§ **TASK DESCRIPTION**
Exactly as they appear, retype the lines from the one containing "The mutant was" through the final line of the data below. Leave pictures out.

─── EXTRACTED RECORDS ───

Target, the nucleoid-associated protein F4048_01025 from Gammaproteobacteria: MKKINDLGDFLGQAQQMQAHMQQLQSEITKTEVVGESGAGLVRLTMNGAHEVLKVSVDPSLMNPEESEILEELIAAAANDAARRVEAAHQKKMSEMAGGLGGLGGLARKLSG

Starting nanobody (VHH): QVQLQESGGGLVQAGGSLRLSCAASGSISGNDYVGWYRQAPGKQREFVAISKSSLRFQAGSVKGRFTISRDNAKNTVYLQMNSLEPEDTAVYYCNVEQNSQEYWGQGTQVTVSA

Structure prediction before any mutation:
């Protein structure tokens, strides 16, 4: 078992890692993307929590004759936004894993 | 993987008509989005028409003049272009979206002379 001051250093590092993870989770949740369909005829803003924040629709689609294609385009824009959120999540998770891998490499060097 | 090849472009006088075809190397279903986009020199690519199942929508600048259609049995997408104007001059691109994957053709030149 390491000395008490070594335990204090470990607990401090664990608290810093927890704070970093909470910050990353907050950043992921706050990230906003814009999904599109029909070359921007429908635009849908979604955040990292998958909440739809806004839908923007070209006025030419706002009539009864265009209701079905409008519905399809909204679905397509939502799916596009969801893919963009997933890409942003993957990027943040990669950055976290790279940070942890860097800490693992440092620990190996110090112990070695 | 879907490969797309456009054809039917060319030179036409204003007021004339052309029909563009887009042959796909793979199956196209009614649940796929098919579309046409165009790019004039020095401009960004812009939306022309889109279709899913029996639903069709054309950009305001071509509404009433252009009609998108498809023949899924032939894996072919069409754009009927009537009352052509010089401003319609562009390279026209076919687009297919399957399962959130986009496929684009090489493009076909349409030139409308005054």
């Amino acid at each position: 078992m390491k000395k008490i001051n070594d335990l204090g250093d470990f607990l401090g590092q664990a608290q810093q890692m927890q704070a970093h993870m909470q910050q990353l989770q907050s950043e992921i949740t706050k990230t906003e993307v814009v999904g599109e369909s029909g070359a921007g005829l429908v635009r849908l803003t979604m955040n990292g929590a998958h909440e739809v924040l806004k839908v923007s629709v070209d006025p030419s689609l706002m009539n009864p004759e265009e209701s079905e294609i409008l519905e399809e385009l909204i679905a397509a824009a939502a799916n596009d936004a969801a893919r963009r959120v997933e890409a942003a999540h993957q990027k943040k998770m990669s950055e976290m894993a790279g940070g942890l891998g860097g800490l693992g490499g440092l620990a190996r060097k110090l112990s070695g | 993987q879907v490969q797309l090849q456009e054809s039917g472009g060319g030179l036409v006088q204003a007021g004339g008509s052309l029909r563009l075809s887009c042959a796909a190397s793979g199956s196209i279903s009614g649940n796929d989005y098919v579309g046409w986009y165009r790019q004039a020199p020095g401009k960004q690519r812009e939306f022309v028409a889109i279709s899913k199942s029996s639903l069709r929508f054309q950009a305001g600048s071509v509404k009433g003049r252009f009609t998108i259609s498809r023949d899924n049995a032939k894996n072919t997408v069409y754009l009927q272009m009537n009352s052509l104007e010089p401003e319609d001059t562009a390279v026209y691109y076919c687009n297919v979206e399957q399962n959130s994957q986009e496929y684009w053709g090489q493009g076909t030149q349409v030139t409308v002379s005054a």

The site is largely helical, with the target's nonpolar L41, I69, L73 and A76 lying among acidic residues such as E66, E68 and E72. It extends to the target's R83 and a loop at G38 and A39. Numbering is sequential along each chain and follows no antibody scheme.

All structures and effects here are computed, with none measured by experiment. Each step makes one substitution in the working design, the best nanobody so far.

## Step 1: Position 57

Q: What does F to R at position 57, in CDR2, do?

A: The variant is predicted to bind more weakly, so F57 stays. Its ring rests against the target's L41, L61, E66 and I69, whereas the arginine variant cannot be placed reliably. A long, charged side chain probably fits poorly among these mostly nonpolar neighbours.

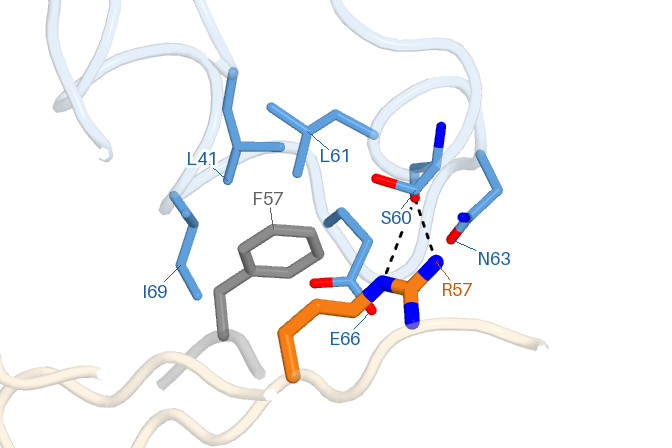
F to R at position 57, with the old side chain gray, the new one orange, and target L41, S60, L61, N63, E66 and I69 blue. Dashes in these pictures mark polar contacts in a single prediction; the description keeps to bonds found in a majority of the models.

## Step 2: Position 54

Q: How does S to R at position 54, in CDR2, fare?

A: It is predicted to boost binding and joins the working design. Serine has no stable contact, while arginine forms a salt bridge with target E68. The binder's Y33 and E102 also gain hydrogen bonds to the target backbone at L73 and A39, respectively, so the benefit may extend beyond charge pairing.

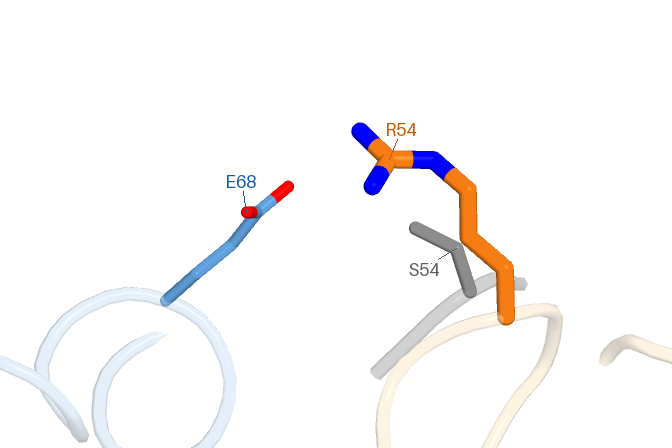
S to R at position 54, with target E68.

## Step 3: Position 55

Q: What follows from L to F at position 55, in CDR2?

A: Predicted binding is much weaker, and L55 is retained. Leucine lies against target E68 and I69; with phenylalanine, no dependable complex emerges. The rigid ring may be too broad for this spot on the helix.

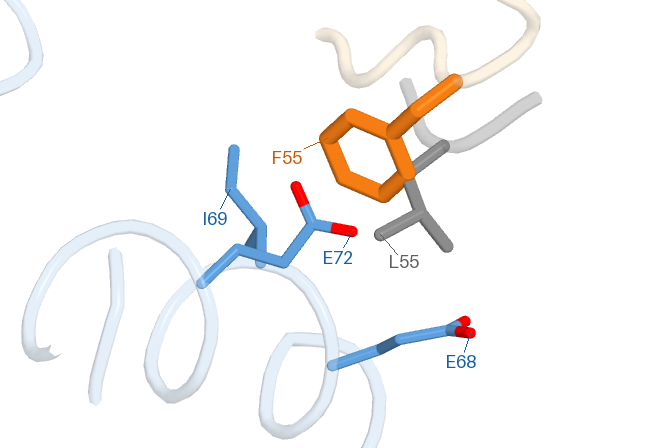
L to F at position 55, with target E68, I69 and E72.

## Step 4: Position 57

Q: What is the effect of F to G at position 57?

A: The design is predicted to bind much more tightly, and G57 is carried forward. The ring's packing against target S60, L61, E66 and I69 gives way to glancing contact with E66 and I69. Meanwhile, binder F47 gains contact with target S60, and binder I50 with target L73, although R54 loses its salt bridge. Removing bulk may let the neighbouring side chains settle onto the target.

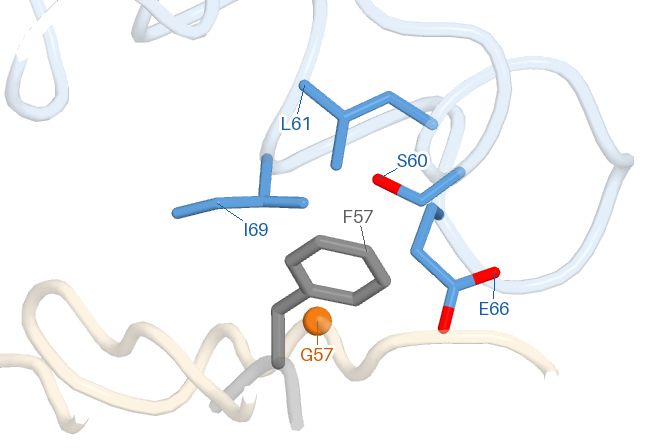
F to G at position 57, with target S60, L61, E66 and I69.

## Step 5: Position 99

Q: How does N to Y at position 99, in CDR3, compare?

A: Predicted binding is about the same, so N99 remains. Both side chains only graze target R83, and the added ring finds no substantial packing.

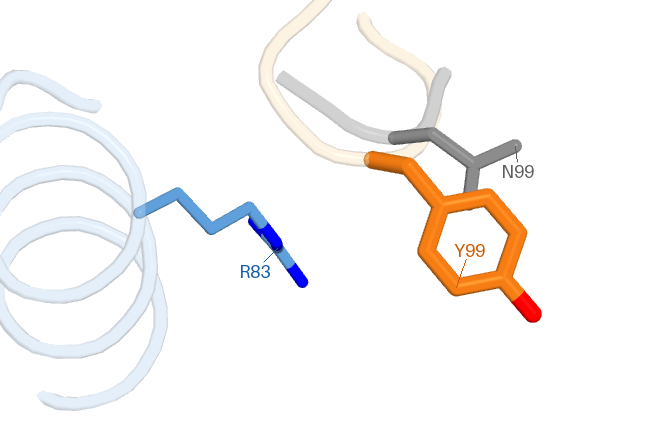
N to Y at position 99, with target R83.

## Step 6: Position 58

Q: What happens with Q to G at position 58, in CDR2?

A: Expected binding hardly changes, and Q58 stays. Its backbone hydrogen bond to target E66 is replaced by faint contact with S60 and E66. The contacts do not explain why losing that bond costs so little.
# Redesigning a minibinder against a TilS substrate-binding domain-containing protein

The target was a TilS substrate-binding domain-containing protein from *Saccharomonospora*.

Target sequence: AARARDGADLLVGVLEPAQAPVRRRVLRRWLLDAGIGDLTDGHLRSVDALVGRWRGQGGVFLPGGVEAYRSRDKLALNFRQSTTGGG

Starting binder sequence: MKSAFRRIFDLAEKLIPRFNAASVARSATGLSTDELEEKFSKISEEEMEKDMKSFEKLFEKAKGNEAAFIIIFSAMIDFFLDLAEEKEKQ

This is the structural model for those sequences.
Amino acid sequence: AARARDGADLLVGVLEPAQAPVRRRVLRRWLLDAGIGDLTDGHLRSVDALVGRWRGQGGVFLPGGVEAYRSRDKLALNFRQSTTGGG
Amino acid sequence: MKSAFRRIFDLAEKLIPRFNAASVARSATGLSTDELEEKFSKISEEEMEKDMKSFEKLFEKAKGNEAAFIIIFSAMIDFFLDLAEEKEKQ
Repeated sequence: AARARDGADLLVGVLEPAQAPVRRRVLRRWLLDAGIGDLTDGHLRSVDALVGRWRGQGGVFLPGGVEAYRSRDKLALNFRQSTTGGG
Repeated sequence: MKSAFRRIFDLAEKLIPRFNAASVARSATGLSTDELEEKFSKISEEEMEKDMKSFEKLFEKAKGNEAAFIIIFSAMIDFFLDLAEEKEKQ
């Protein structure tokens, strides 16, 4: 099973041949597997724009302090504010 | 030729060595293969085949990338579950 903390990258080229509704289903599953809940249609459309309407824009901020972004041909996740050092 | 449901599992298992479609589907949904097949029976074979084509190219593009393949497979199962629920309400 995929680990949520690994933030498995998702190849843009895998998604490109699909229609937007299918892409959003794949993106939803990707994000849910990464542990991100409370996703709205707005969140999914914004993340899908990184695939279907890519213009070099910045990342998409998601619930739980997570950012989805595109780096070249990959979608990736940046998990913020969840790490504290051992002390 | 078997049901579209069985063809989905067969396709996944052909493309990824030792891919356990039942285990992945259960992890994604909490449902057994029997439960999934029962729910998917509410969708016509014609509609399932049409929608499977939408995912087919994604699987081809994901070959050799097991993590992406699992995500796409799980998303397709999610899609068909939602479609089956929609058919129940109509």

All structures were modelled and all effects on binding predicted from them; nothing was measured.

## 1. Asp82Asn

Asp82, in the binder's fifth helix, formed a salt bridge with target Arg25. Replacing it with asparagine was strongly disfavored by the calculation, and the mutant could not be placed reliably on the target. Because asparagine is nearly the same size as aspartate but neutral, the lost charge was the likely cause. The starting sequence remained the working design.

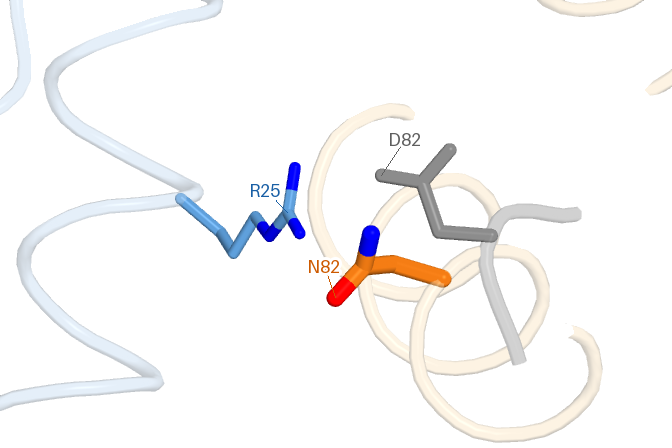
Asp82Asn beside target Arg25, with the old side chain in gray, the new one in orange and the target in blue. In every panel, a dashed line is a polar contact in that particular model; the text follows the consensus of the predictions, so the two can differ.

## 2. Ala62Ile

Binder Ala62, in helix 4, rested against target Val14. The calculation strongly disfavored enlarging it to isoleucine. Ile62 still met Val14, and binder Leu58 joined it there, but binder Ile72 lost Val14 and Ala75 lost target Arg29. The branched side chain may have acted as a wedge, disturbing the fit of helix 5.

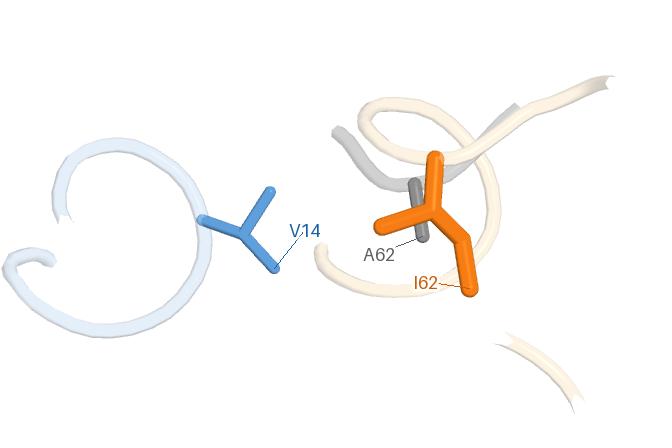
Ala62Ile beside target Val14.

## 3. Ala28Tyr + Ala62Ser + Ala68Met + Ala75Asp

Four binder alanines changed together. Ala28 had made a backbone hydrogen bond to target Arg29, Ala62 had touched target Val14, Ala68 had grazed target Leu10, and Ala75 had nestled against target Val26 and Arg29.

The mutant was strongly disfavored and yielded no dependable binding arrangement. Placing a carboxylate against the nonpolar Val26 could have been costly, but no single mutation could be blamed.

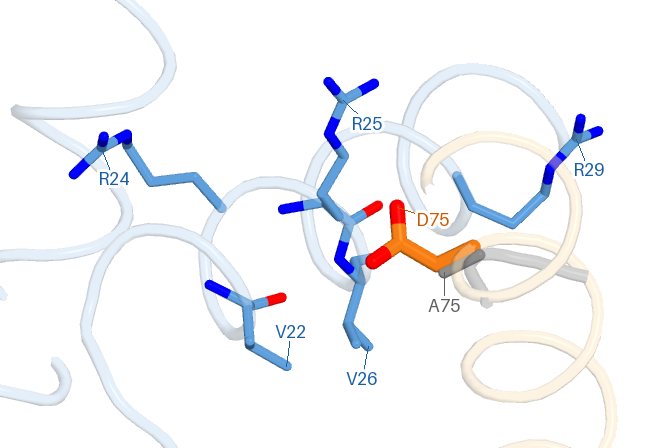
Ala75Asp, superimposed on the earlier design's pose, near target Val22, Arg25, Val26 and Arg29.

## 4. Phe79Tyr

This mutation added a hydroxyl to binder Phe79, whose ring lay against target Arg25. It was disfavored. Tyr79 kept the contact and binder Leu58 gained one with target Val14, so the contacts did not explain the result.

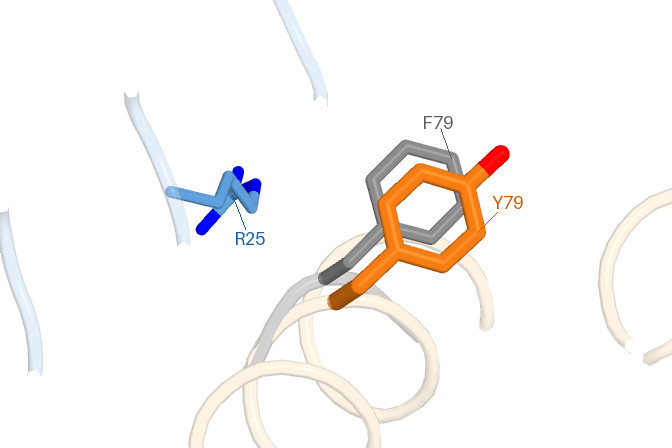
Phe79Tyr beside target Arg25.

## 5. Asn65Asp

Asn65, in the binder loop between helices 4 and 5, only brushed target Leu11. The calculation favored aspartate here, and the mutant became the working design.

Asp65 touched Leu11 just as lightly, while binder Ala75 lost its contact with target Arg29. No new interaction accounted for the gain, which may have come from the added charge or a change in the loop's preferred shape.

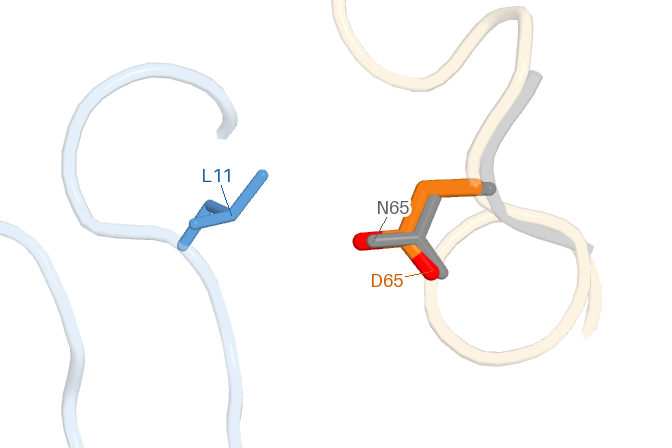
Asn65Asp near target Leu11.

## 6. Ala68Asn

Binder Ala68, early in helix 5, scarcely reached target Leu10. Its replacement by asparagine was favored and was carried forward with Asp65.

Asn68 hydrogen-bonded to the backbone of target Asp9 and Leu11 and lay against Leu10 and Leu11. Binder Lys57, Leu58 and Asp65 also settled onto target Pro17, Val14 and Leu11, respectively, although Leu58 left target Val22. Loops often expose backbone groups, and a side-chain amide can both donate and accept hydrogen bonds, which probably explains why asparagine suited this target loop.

───

§ **ANSWER SPACE**
The mutant was strongly disfavored and yielded no dependable binding arrangement. Placing a carboxylate against the nonpolar Val26 could have been costly, but no single mutation could be blamed.

Ala75Asp, superimposed on the earlier design's pose, near target Val22, Arg25, Val26 and Arg29.

## 4. Phe79Tyr

This mutation added a hydroxyl to binder Phe79, whose ring lay against target Arg25. It was disfavored. Tyr79 kept the contact and binder Leu58 gained one with target Val14, so the contacts did not explain the result.

Phe79Tyr beside target Arg25.

## 5. Asn65Asp

Asn65, in the binder loop between helices 4 and 5, only brushed target Leu11. The calculation favored aspartate here, and the mutant became the working design.

Asp65 touched Leu11 just as lightly, while binder Ala75 lost its contact with target Arg29. No new interaction accounted for the gain, which may have come from the added charge or a change in the loop's preferred shape.

Asn65Asp near target Leu11.

## 6. Ala68Asn

Binder Ala68, early in helix 5, scarcely reached target Leu10. Its replacement by asparagine was favored and was carried forward with Asp65.

Asn68 hydrogen-bonded to the backbone of target Asp9 and Leu11 and lay against Leu10 and Leu11. Binder Lys57, Leu58 and Asp65 also settled onto target Pro17, Val14 and Leu11, respectively, although Leu58 left target Val22. Loops often expose backbone groups, and a side-chain amide can both donate and accept hydrogen bonds, which probably explains why asparagine suited this target loop.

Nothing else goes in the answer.